Sudan repeals law that restricted how women dress, act in public

Sudan this week repealed a public order law that restricted women’s behavior under former President Omar al-Bashir.

The law, which was accompanied by a decision to dissolve Bashir’s political party, overturned the order that implemented strict Islamic social codes that limited women’s freedom of dress, movement, association, work and study, according to Reuters. Those found to have violated the law could be flogged as punishment.

“The decision to abolish the public order law is a culmination of the courageous struggles of women for 30 years,” women’s rights activist Hadia Hasaballah told Reuters. “Women martyrs deserve it.” 


The two measures passed Thursday came in response to demands from the protest movement that helped topple Bashir in April.

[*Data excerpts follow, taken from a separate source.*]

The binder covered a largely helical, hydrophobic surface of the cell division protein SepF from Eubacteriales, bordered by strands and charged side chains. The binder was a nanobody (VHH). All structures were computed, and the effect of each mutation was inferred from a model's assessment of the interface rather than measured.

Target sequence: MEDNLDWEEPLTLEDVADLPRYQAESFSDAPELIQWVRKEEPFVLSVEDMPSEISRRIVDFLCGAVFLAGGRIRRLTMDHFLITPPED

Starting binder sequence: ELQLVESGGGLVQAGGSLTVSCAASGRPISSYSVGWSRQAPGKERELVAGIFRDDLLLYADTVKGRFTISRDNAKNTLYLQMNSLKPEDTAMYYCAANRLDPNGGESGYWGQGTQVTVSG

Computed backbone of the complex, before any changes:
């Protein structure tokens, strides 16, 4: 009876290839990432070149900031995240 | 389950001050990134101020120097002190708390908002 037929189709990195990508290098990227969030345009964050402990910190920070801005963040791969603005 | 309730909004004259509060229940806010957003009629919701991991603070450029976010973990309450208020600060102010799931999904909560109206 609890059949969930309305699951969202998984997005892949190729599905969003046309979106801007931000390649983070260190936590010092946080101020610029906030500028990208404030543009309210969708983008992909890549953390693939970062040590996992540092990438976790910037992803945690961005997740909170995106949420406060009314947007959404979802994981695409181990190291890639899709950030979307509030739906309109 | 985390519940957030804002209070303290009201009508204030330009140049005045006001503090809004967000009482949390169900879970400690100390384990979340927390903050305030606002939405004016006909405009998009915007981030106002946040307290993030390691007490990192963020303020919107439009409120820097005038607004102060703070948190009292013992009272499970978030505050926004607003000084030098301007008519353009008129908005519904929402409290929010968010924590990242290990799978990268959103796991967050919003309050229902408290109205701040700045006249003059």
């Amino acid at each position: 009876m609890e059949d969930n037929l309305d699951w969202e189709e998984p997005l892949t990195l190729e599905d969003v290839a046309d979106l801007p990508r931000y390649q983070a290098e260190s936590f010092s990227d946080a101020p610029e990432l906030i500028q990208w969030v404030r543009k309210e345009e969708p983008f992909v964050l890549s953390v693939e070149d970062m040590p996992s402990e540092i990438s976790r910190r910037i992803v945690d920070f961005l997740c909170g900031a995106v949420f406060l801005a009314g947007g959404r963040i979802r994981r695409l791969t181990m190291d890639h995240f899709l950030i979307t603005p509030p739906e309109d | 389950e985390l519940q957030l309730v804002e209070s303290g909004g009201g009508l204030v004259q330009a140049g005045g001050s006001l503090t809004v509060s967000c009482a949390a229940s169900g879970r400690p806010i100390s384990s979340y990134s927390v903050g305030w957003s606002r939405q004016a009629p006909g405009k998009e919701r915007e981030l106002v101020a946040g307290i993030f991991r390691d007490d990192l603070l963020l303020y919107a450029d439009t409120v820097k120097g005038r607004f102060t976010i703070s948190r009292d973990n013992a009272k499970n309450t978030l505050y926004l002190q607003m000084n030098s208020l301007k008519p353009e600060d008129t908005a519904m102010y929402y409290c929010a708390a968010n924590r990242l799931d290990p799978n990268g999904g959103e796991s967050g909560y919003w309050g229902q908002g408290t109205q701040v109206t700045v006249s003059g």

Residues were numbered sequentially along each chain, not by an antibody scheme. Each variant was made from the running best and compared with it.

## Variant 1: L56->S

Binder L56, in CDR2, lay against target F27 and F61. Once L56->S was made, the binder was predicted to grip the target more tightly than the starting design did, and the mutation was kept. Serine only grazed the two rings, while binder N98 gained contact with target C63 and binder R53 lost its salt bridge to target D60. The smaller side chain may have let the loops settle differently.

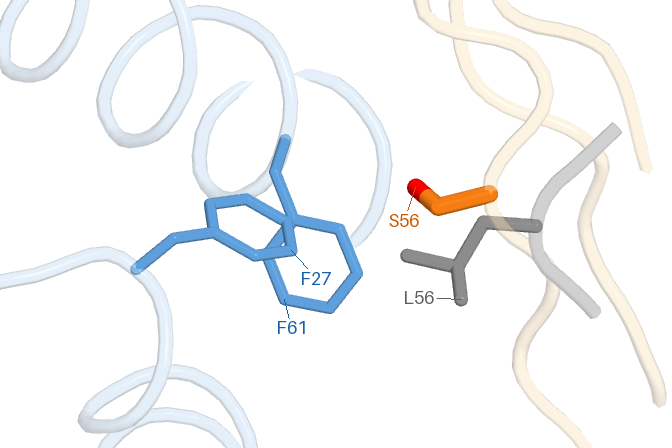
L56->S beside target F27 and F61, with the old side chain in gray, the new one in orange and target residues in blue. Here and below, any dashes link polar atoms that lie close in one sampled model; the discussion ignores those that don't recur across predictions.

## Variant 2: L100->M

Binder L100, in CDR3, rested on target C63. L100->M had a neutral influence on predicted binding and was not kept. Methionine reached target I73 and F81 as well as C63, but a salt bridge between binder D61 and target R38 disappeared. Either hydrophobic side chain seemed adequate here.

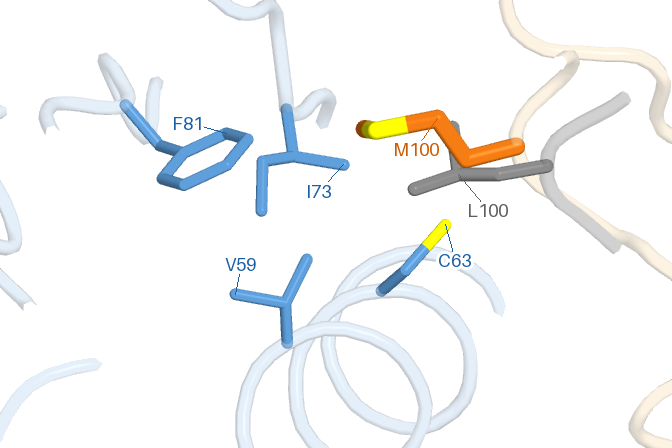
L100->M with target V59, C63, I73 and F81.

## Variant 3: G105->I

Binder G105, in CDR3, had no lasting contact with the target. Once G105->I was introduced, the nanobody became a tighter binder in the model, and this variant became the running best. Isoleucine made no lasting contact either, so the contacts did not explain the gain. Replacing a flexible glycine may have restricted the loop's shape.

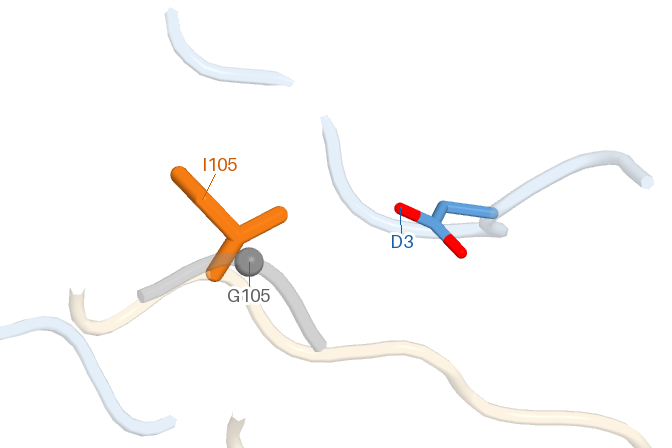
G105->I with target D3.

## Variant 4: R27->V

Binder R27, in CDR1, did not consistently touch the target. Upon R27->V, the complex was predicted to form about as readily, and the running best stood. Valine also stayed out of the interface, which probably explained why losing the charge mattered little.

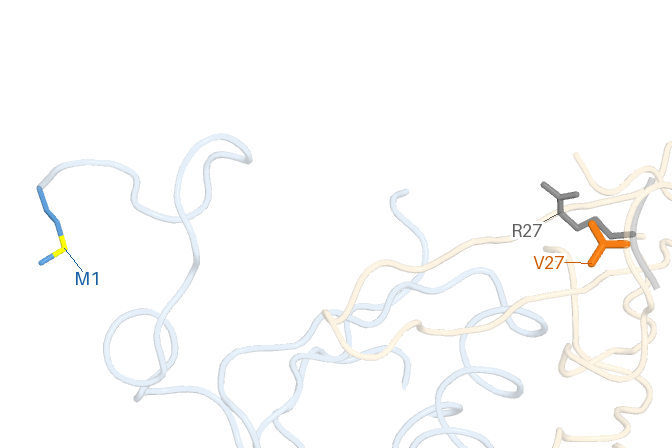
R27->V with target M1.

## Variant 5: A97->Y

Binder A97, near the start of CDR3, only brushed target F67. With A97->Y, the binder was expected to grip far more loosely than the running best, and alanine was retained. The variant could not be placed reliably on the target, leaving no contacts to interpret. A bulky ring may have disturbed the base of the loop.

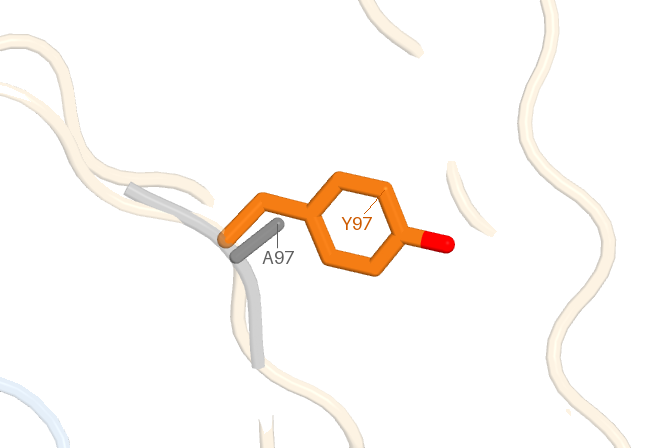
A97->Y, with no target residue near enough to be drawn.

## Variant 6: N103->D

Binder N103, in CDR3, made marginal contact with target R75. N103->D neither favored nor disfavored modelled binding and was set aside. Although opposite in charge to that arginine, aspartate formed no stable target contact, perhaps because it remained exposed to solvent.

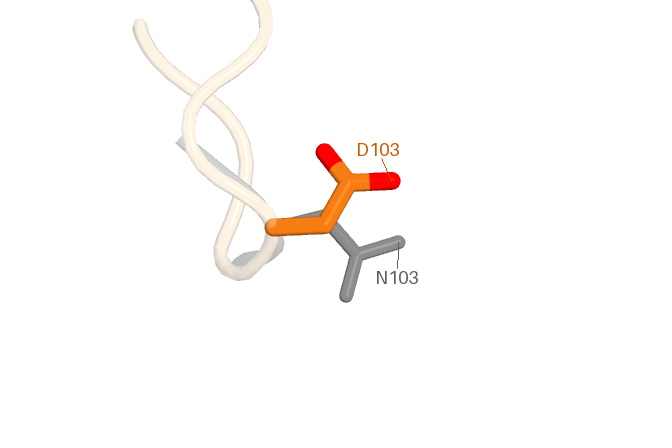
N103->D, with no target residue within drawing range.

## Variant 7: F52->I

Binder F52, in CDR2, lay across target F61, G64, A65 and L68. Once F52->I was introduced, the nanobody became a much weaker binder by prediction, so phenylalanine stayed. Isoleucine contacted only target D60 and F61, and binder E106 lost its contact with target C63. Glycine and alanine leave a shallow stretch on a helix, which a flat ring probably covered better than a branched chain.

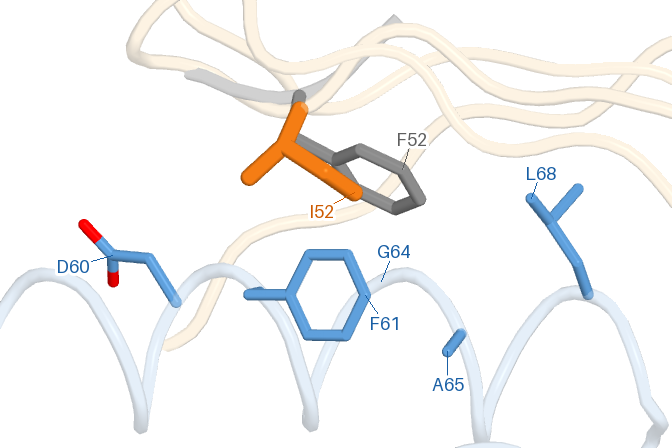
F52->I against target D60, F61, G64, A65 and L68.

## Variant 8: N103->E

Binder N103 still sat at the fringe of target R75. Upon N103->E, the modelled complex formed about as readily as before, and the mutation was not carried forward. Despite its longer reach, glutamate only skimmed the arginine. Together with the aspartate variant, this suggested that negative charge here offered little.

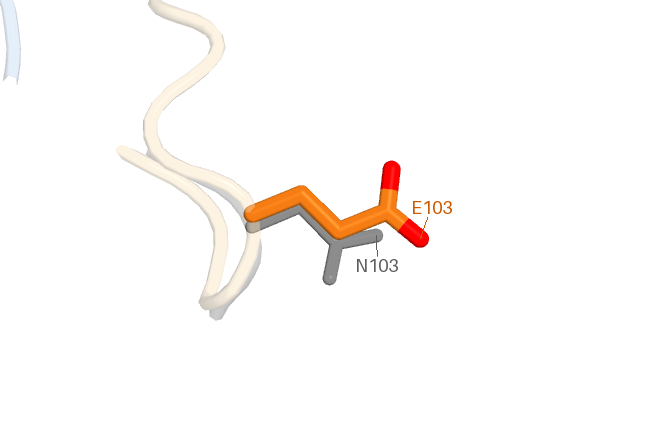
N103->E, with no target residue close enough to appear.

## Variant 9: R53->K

Their implementation will be a critical measure of how transitional authorities will handle dismantling the lasting effects of the former strongman’s three-decade tenure.

“I reiterate our commitment to reinforce the important role of women & youth, who have greatly contributed to the success of this glorious revolution, in the rebuilding of Sudan & we are committed to paving the way for them by removing all historic, social and legal obstacles,” Sudanese Prime Minister Abdalla Hamdok tweeted. 

Hamdok’s government was crafted in September in a power-sharing deal with anti-Bashir groups and the Transitional Military Council. His government will rule for just over three years before elections are held.